Improved VPC Networking for AWS Lambda

  • This is huge for Lambda. It allows devs to create “serverless” apps [1], with relational databases, without 10+ second cold-start times. In the article, they measure it as 988ms.

    I have tried building an API using API Gateway <-> Lambda, but had to choose between using DynamoDB to store data (no-SQL, so challenging to query) or suffering unacceptably long response times whenever a request happens to cause a cold-start. Theoretically, this problem is now going away!

    [1] https://serverless-stack.com

  • AWS announced this enhancement at 2018 re:Invent. It was slated for "sometime in 2019". I was excited, and I'm impressed that they released the feature well ahead of the end of the year (and before the next conference, which would obviously raise a few questions)

  • This has been a /major/ sore point for Lambda use, amazing they fixed it, and always great to see they've documented the intense engineering requirements involved to make it happen.

    AWS is a beautiful mix of business and technology, it's very rare to see such a large engineering-driven organization managing to balance customer friendliness. I'm an unashamed fanboy

  • This solves one part of the cold start problem. Starting the container and loading the image on to it is still going to cause some latency.

  • Wow! That's great. Cold starts are no longer a show stopper! Rust powered APIs running on AWS .. It sounds really exciting

  • This is great news, but I'm bummed they didn't bundle the NAT gateway with this service. In a typical function that calls out to get data from a service and reads/writes from a DB in a VPC, that requires the somewhat painful configuration of a NAT gateway and dedicated subnets, as well as a $36/month bill for the NAT gateway service.

    There are some workarounds that using multiple lambdas, but they have their own gotchas.

    Still, hooray, this is good news. The Data API is great for Serverless Aurora, but I can't use that with BI tools.

  • This is a great improvement for Lambda users, much reduced cold start times!

  • Iconoclast view ahead (change my mind please):

    AWS does tons of stuff around VPCs....I feel like they really want me to use them (or their customers really want to use them), but I just don't see why.

    I just run RDS on the internet.
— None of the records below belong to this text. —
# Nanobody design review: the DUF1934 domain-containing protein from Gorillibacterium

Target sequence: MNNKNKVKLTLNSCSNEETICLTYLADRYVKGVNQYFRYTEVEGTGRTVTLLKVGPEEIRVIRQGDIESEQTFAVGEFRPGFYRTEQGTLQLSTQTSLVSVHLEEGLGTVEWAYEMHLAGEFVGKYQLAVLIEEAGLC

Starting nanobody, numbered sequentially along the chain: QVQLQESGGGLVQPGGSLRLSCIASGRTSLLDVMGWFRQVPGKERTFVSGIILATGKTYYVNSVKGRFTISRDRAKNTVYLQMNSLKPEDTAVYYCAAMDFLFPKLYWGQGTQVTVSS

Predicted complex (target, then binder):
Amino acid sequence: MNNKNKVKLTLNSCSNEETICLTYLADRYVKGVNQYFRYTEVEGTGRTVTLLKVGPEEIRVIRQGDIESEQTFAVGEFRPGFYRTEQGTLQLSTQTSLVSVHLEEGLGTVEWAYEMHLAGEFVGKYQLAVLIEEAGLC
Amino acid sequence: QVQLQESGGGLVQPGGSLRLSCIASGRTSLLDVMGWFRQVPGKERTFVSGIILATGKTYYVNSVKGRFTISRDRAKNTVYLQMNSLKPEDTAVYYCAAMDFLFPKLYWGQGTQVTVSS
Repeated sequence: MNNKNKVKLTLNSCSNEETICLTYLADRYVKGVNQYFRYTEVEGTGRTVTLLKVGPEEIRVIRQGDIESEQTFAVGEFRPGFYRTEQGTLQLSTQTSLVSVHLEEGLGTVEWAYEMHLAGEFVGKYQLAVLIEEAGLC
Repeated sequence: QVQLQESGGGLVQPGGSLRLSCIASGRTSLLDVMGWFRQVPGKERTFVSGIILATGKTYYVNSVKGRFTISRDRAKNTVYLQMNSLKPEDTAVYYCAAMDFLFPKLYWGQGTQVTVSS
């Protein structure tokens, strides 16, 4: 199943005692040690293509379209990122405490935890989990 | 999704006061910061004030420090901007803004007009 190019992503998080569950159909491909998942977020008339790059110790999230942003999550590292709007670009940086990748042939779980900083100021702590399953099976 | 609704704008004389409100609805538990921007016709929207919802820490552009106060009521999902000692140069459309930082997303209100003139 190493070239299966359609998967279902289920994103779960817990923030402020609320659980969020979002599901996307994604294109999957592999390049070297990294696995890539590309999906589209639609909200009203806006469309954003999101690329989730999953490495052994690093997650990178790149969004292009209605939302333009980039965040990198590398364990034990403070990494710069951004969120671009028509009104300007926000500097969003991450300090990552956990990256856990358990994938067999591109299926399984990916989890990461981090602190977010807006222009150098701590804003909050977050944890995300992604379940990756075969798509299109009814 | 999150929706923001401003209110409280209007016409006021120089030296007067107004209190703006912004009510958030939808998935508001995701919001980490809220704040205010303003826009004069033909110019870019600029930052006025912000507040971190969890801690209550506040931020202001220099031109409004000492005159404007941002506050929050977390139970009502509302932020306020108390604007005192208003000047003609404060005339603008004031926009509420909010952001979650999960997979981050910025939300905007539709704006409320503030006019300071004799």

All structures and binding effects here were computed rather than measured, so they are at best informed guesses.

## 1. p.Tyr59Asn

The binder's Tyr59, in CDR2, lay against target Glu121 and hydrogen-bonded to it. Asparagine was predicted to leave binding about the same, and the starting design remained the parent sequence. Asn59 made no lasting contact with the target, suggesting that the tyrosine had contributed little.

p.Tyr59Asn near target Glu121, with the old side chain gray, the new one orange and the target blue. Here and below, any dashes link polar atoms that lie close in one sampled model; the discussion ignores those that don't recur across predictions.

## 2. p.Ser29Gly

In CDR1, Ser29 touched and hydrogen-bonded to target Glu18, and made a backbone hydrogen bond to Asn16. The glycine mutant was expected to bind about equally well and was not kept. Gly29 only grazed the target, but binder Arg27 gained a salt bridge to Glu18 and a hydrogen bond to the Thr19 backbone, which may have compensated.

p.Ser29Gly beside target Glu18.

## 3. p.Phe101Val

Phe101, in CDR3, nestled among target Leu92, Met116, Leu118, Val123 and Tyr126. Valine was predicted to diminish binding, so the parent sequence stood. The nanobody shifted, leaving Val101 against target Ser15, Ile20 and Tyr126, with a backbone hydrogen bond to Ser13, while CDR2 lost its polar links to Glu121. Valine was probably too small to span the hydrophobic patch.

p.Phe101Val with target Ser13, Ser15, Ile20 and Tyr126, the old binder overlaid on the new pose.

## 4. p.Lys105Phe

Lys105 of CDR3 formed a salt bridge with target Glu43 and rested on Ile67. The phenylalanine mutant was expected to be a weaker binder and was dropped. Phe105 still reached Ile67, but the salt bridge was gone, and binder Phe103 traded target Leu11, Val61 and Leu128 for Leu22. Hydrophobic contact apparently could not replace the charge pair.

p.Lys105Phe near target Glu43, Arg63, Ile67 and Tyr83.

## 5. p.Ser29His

I don't have to muck with the complexity or cost of NATs or peering or Lambda slow start or any other weird networking issues.

    I know it's "public", but that seems irrelevant in the era of cloud services. This isn't any different than, say, how Firebase or a million other services run. Should I be concerned that my Firebase apps are insecure because someone isn't overlaying a 10.* network on them?

    EDIT: I should clarify that I understand the legitimacy of security groups, especially for technologies that weren't meant to operate outside a firewall. But that's mostly a different subject; AWS had security groups years before VPCs and subnets and NATs.

  • I dont understand why people use AWS Lambda. Here in France, people use PHP with docker and it works just fine. Another scam from amazon?